◆ YOUR TASK
Directions for the data below: repeat exactly the lines from the one with "4. Problem: What" through the one with "Folding the sequences", both included, and omit all pictures.

◆ DATA UNDER STUDY
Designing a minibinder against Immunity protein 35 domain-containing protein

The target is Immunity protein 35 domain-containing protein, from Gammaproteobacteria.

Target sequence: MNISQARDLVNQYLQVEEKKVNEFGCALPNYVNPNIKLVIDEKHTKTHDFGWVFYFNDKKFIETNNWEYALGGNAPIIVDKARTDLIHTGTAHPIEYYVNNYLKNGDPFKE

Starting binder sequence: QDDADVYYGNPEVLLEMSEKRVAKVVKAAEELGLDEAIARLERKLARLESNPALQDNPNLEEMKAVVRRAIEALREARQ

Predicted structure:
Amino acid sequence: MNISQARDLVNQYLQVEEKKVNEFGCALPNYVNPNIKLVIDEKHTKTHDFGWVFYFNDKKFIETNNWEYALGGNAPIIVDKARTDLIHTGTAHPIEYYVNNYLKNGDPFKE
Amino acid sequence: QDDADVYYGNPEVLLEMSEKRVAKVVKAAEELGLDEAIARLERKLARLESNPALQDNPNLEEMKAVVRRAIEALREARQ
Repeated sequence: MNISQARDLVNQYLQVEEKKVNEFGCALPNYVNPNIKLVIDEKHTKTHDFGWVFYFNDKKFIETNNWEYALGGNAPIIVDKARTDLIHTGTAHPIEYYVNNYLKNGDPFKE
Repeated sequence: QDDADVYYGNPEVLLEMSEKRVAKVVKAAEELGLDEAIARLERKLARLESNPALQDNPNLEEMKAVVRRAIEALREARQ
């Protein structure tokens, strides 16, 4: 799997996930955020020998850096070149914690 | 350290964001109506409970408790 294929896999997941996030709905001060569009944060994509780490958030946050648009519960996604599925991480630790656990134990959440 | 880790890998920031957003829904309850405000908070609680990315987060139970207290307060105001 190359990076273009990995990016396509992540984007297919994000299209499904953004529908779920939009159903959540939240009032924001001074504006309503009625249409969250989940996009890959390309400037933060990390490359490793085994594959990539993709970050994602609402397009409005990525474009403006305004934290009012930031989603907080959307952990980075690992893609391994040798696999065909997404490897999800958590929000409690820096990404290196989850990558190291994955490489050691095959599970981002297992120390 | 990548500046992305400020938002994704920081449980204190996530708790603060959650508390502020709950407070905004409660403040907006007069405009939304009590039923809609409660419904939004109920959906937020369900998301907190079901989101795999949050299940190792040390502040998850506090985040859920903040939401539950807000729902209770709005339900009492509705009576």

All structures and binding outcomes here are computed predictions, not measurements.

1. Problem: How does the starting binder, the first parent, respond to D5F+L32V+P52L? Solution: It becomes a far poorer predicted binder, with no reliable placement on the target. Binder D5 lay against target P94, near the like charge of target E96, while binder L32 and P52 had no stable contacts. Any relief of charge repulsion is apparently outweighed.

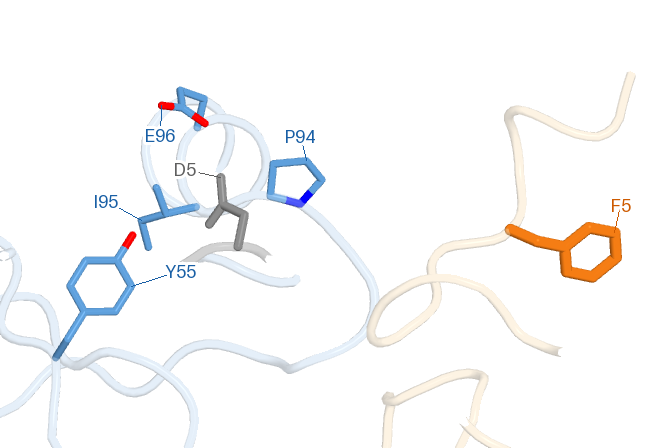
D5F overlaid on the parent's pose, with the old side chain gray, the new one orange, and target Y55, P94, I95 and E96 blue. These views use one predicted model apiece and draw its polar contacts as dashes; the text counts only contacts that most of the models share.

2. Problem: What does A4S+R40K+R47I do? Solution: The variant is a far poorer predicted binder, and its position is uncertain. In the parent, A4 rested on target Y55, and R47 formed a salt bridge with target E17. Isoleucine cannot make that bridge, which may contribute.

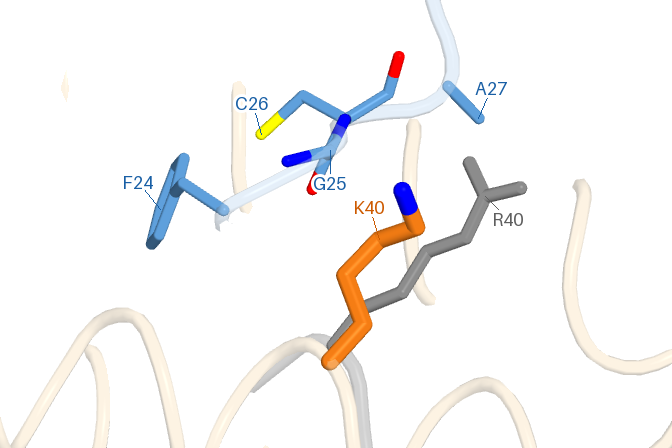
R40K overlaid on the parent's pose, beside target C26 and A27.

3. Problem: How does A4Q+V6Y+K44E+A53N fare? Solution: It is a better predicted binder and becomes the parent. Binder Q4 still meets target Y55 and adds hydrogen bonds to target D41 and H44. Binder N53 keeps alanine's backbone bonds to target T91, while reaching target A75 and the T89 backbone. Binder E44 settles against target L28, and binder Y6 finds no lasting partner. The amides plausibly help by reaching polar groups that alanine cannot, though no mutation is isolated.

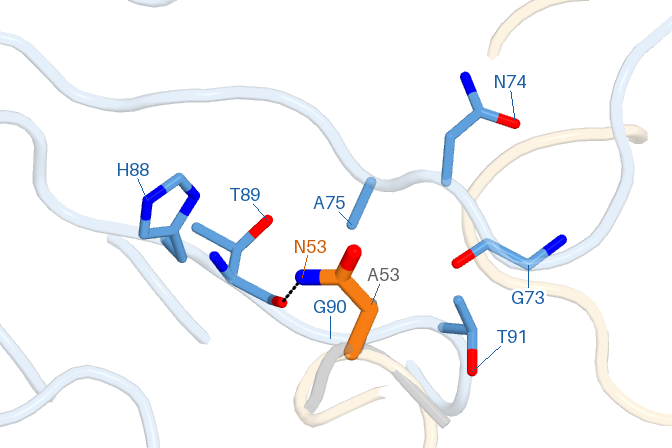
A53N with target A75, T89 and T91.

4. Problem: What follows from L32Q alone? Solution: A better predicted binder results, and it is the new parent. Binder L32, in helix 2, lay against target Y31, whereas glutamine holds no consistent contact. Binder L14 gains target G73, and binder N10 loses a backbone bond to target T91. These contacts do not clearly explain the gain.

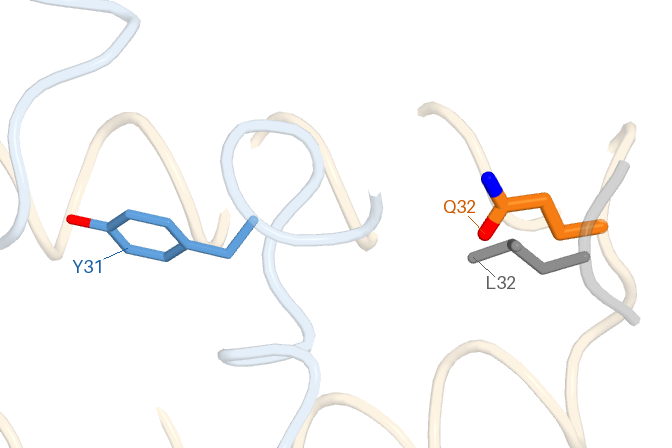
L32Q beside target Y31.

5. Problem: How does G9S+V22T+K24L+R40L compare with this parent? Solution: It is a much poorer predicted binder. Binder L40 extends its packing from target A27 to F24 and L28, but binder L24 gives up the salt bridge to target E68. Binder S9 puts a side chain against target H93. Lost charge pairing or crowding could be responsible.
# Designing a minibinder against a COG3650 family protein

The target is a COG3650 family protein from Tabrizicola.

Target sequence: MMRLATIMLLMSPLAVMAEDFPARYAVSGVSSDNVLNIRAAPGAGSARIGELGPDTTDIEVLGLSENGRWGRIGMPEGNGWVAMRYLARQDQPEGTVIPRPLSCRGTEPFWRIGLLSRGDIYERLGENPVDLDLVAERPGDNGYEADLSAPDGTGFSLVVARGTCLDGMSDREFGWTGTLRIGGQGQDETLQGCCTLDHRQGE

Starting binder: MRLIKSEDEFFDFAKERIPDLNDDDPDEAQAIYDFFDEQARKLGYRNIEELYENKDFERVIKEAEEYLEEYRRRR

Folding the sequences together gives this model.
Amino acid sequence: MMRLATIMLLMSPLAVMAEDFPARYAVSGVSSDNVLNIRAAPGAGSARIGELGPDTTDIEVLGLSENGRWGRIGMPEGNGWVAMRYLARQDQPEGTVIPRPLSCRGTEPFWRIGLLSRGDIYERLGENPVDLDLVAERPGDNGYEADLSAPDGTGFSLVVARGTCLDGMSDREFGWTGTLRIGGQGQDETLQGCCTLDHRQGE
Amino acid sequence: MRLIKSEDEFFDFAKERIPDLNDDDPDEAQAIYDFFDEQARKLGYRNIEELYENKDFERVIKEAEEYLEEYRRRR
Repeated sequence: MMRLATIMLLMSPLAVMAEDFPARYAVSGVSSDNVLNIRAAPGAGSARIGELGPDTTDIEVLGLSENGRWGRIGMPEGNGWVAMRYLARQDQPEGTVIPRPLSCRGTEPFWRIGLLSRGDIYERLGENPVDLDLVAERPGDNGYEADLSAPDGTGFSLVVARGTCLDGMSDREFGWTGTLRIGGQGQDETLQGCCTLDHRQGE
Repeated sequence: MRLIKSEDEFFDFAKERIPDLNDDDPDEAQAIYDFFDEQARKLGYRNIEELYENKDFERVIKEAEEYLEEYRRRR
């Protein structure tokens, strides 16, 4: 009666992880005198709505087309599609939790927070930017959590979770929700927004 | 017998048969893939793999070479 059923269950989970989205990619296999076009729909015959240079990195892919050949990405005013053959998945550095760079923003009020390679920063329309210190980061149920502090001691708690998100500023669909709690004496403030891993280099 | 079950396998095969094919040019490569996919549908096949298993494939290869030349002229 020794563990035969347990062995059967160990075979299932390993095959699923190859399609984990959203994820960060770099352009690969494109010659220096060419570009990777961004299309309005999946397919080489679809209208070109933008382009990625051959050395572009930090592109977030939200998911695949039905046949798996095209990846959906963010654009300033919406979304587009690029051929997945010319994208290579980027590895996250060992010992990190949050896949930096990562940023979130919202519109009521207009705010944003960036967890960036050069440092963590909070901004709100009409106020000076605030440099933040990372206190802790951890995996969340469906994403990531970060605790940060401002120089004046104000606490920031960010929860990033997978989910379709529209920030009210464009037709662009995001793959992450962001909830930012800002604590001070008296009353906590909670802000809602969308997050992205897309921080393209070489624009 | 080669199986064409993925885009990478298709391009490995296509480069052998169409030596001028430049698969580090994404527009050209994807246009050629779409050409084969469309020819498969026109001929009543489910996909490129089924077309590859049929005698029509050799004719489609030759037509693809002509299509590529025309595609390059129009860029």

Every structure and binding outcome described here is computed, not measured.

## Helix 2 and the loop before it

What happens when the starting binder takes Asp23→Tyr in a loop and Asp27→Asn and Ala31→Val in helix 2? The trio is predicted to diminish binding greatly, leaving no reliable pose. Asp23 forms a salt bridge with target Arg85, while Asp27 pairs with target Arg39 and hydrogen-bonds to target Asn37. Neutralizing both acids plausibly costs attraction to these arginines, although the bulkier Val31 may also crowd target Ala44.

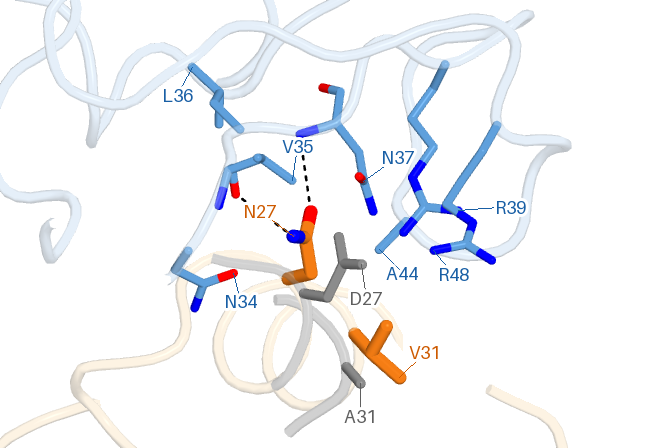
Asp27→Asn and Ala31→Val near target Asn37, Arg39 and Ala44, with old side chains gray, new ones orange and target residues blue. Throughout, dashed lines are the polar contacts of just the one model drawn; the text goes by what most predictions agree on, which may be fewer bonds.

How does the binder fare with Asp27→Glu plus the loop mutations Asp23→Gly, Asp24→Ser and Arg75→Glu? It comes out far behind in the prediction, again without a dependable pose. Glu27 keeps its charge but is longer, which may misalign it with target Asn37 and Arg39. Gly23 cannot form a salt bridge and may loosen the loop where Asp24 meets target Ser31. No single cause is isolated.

◆ PROBLEM SOLUTION
4. Problem: What follows from L32Q alone? Solution: A better predicted binder results, and it is the new parent. Binder L32, in helix 2, lay against target Y31, whereas glutamine holds no consistent contact. Binder L14 gains target G73, and binder N10 loses a backbone bond to target T91. These contacts do not clearly explain the gain.

L32Q beside target Y31.

5. Problem: How does G9S+V22T+K24L+R40L compare with this parent? Solution: It is a much poorer predicted binder. Binder L40 extends its packing from target A27 to F24 and L28, but binder L24 gives up the salt bridge to target E68. Binder S9 puts a side chain against target H93. Lost charge pairing or crowding could be responsible.
# Designing a minibinder against a COG3650 family protein

The target is a COG3650 family protein from Tabrizicola.

Target sequence: MMRLATIMLLMSPLAVMAEDFPARYAVSGVSSDNVLNIRAAPGAGSARIGELGPDTTDIEVLGLSENGRWGRIGMPEGNGWVAMRYLARQDQPEGTVIPRPLSCRGTEPFWRIGLLSRGDIYERLGENPVDLDLVAERPGDNGYEADLSAPDGTGFSLVVARGTCLDGMSDREFGWTGTLRIGGQGQDETLQGCCTLDHRQGE

Starting binder: MRLIKSEDEFFDFAKERIPDLNDDDPDEAQAIYDFFDEQARKLGYRNIEELYENKDFERVIKEAEEYLEEYRRRR

Folding the sequences together gives this model.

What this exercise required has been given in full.